▶ Problem to solve:
Retype all data exactly as given. Pictures should not be retyped.

Collected data entries:
==================================================
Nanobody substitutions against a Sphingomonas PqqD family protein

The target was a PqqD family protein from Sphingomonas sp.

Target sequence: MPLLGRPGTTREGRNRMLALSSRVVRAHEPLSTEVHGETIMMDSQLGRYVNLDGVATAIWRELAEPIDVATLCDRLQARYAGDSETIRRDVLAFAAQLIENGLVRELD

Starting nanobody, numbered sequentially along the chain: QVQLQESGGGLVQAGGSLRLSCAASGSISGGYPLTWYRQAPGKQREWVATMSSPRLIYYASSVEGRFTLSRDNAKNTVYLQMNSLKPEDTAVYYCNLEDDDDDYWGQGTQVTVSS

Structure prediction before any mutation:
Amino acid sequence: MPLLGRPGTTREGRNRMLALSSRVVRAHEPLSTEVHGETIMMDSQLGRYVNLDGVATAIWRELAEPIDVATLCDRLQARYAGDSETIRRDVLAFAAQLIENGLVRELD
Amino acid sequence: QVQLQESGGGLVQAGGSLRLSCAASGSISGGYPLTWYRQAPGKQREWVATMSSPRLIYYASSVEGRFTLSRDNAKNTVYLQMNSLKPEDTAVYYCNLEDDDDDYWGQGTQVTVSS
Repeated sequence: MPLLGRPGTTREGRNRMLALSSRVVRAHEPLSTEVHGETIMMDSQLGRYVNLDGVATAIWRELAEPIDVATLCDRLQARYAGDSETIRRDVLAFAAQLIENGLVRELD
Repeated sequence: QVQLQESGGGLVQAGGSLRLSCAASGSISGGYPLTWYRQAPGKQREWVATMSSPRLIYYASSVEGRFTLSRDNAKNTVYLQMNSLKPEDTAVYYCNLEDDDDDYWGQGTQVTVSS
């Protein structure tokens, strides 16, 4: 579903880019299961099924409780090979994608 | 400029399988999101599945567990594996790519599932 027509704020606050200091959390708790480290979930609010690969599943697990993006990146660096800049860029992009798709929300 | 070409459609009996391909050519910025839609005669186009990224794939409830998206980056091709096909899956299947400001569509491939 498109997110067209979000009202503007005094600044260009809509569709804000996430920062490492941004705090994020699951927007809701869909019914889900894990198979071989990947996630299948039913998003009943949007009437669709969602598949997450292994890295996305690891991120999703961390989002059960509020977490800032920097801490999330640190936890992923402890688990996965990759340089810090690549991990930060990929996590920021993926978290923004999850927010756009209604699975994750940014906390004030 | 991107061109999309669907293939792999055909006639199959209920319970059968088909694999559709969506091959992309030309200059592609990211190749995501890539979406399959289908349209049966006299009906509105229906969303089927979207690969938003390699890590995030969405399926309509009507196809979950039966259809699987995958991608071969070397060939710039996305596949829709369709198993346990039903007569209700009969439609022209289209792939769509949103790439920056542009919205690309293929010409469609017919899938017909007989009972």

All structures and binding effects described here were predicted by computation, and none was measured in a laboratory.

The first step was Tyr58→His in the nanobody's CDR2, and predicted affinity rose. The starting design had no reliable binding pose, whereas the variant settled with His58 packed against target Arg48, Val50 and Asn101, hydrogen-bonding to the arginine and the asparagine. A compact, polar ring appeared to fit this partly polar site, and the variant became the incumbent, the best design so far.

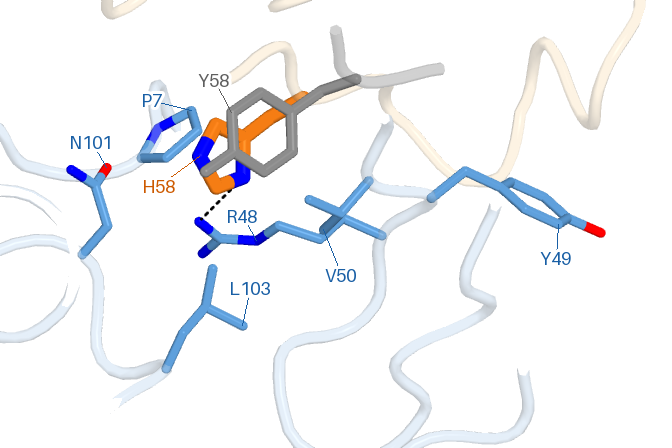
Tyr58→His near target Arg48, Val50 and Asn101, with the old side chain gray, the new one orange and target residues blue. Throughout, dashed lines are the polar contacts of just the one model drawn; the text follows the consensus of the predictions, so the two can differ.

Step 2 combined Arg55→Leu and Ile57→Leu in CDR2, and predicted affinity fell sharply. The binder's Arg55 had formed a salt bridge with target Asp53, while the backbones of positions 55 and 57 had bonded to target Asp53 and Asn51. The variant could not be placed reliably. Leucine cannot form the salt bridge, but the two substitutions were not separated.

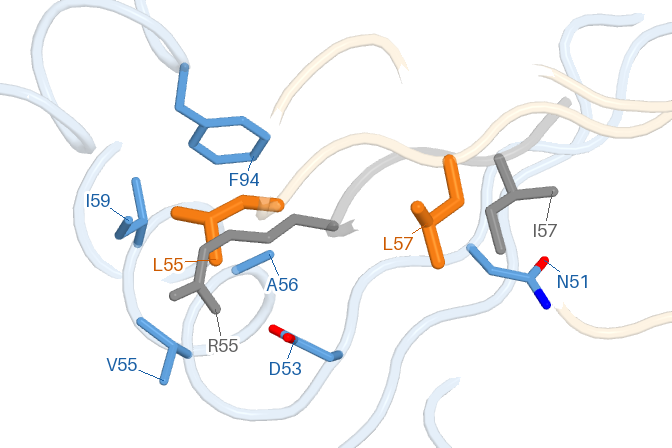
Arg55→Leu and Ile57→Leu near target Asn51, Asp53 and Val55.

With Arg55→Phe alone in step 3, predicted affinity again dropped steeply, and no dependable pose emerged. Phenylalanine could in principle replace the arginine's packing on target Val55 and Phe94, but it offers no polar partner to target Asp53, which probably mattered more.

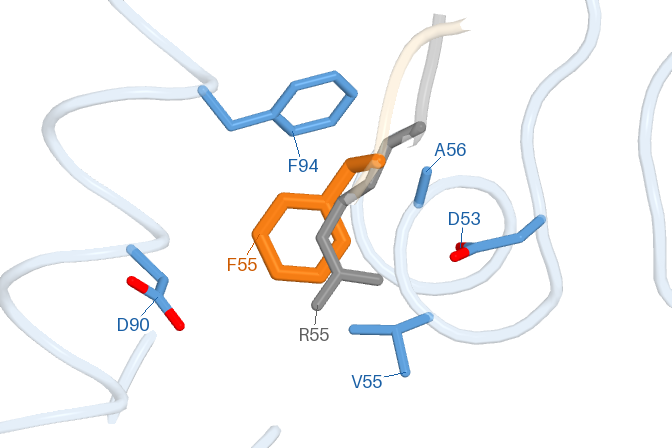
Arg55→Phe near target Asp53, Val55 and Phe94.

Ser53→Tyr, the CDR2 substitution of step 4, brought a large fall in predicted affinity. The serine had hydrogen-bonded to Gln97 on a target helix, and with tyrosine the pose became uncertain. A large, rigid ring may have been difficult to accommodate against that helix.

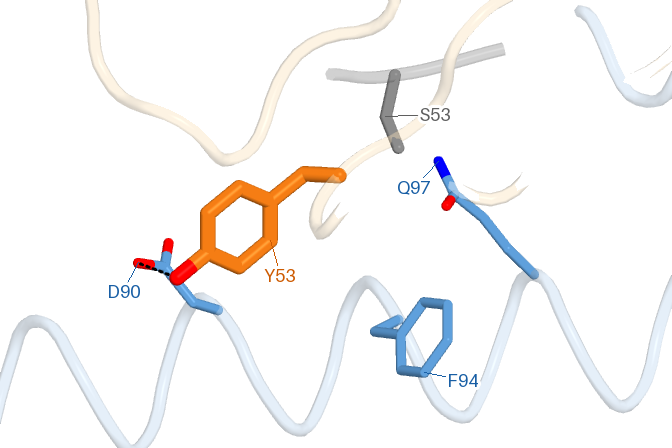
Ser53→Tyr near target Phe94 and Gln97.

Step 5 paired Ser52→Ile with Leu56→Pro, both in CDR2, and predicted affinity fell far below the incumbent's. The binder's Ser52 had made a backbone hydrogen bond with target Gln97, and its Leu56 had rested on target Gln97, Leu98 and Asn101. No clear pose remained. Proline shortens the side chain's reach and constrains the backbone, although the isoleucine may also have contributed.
==================================================
▶ Finished task:
Nanobody substitutions against a Sphingomonas PqqD family protein

The target was a PqqD family protein from Sphingomonas sp.

Target sequence: MPLLGRPGTTREGRNRMLALSSRVVRAHEPLSTEVHGETIMMDSQLGRYVNLDGVATAIWRELAEPIDVATLCDRLQARYAGDSETIRRDVLAFAAQLIENGLVRELD

Starting nanobody, numbered sequentially along the chain: QVQLQESGGGLVQAGGSLRLSCAASGSISGGYPLTWYRQAPGKQREWVATMSSPRLIYYASSVEGRFTLSRDNAKNTVYLQMNSLKPEDTAVYYCNLEDDDDDYWGQGTQVTVSS

Structure prediction before any mutation:
Amino acid sequence: MPLLGRPGTTREGRNRMLALSSRVVRAHEPLSTEVHGETIMMDSQLGRYVNLDGVATAIWRELAEPIDVATLCDRLQARYAGDSETIRRDVLAFAAQLIENGLVRELD
Amino acid sequence: QVQLQESGGGLVQAGGSLRLSCAASGSISGGYPLTWYRQAPGKQREWVATMSSPRLIYYASSVEGRFTLSRDNAKNTVYLQMNSLKPEDTAVYYCNLEDDDDDYWGQGTQVTVSS
Repeated sequence: MPLLGRPGTTREGRNRMLALSSRVVRAHEPLSTEVHGETIMMDSQLGRYVNLDGVATAIWRELAEPIDVATLCDRLQARYAGDSETIRRDVLAFAAQLIENGLVRELD
Repeated sequence: QVQLQESGGGLVQAGGSLRLSCAASGSISGGYPLTWYRQAPGKQREWVATMSSPRLIYYASSVEGRFTLSRDNAKNTVYLQMNSLKPEDTAVYYCNLEDDDDDYWGQGTQVTVSS
């Protein structure tokens, strides 16, 4: 579903880019299961099924409780090979994608 | 400029399988999101599945567990594996790519599932 027509704020606050200091959390708790480290979930609010690969599943697990993006990146660096800049860029992009798709929300 | 070409459609009996391909050519910025839609005669186009990224794939409830998206980056091709096909899956299947400001569509491939 498109997110067209979000009202503007005094600044260009809509569709804000996430920062490492941004705090994020699951927007809701869909019914889900894990198979071989990947996630299948039913998003009943949007009437669709969602598949997450292994890295996305690891991120999703961390989002059960509020977490800032920097801490999330640190936890992923402890688990996965990759340089810090690549991990930060990929996590920021993926978290923004999850927010756009209604699975994750940014906390004030 | 991107061109999309669907293939792999055909006639199959209920319970059968088909694999559709969506091959992309030309200059592609990211190749995501890539979406399959289908349209049966006299009906509105229906969303089927979207690969938003390699890590995030969405399926309509009507196809979950039966259809699987995958991608071969070397060939710039996305596949829709369709198993346990039903007569209700009969439609022209289209792939769509949103790439920056542009919205690309293929010409469609017919899938017909007989009972």

All structures and binding effects described here were predicted by computation, and none was measured in a laboratory.

The first step was Tyr58→His in the nanobody's CDR2, and predicted affinity rose. The starting design had no reliable binding pose, whereas the variant settled with His58 packed against target Arg48, Val50 and Asn101, hydrogen-bonding to the arginine and the asparagine. A compact, polar ring appeared to fit this partly polar site, and the variant became the incumbent, the best design so far.

Tyr58→His near target Arg48, Val50 and Asn101, with the old side chain gray, the new one orange and target residues blue. Throughout, dashed lines are the polar contacts of just the one model drawn; the text follows the consensus of the predictions, so the two can differ.

Step 2 combined Arg55→Leu and Ile57→Leu in CDR2, and predicted affinity fell sharply. The binder's Arg55 had formed a salt bridge with target Asp53, while the backbones of positions 55 and 57 had bonded to target Asp53 and Asn51. The variant could not be placed reliably. Leucine cannot form the salt bridge, but the two substitutions were not separated.

Arg55→Leu and Ile57→Leu near target Asn51, Asp53 and Val55.

With Arg55→Phe alone in step 3, predicted affinity again dropped steeply, and no dependable pose emerged. Phenylalanine could in principle replace the arginine's packing on target Val55 and Phe94, but it offers no polar partner to target Asp53, which probably mattered more.

Arg55→Phe near target Asp53, Val55 and Phe94.

Ser53→Tyr, the CDR2 substitution of step 4, brought a large fall in predicted affinity. The serine had hydrogen-bonded to Gln97 on a target helix, and with tyrosine the pose became uncertain. A large, rigid ring may have been difficult to accommodate against that helix.

Ser53→Tyr near target Phe94 and Gln97.

Step 5 paired Ser52→Ile with Leu56→Pro, both in CDR2, and predicted affinity fell far below the incumbent's. The binder's Ser52 had made a backbone hydrogen bond with target Gln97, and its Leu56 had rested on target Gln97, Leu98 and Asn101. No clear pose remained. Proline shortens the side chain's reach and constrains the backbone, although the isoleucine may also have contributed.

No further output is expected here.